Data records:
[Start of section]

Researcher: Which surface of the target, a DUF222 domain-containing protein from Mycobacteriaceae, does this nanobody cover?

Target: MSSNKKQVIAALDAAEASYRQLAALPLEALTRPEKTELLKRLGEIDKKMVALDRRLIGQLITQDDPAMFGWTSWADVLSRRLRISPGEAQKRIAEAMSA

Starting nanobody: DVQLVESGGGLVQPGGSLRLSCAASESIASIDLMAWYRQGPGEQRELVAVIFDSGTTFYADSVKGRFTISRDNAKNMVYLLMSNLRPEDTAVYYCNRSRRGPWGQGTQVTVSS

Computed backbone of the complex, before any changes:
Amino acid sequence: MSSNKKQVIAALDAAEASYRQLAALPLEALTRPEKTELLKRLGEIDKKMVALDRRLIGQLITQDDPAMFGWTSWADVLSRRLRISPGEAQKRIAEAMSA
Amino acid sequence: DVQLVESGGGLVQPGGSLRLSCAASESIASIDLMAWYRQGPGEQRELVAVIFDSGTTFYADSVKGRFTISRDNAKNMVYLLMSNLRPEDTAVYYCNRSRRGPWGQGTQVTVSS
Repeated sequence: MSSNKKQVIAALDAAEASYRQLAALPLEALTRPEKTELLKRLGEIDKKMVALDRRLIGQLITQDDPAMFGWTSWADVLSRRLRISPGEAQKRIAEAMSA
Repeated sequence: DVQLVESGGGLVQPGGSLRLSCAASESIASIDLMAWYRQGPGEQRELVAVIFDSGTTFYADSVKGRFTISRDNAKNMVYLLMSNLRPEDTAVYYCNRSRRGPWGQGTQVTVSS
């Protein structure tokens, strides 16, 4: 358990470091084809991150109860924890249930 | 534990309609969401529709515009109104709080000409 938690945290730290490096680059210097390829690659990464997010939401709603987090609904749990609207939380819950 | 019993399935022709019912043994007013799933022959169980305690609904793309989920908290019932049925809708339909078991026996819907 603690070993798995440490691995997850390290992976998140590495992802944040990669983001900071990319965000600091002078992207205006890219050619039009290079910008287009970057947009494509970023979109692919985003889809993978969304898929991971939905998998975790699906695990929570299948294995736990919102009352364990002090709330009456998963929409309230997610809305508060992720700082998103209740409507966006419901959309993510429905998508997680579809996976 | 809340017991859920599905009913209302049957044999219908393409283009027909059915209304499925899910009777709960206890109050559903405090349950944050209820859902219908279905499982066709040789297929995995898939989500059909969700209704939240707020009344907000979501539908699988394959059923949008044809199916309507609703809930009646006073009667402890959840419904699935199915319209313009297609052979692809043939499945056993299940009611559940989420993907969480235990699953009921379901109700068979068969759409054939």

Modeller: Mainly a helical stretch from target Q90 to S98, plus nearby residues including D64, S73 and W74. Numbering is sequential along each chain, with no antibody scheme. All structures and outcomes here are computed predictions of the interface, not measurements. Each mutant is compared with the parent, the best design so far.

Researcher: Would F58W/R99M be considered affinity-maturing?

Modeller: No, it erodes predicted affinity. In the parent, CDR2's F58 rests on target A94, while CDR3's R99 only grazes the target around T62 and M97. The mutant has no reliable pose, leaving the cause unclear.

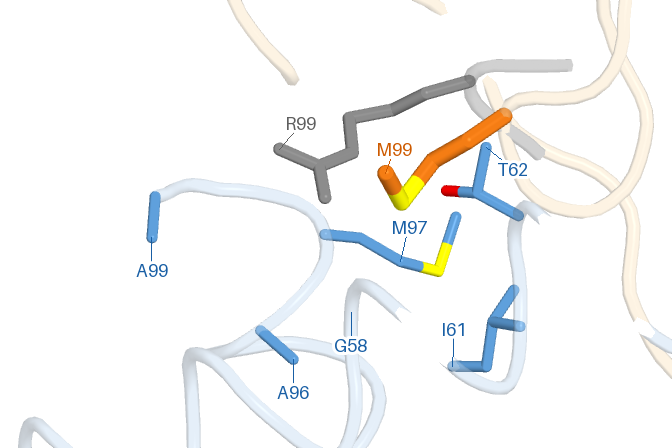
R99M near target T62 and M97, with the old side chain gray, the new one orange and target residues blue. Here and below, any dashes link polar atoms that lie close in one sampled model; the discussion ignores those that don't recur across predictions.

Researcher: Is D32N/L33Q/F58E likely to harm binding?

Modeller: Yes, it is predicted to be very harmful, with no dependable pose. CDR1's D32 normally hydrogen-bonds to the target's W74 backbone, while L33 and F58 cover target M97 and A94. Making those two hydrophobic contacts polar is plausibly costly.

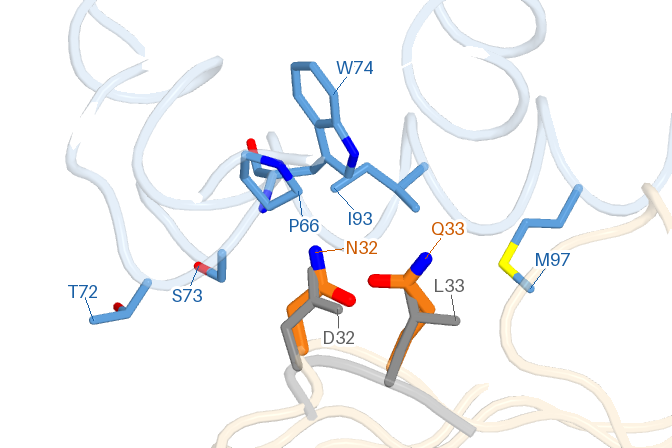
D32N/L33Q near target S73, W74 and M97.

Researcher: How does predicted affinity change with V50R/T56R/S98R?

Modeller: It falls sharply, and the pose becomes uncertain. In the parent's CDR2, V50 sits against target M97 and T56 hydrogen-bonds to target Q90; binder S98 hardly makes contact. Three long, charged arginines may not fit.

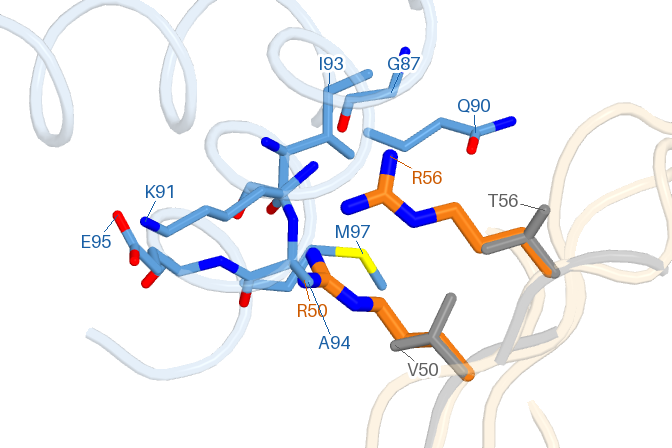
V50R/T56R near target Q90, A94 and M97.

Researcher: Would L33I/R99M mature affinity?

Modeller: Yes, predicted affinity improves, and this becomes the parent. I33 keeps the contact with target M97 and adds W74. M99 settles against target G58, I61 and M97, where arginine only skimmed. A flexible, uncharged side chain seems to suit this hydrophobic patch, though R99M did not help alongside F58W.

[End of section]

§ What the task requires: Look through the lines above for "hydrophobic". Say how many have it, and give no other words.

§ Solution to this exercise: 2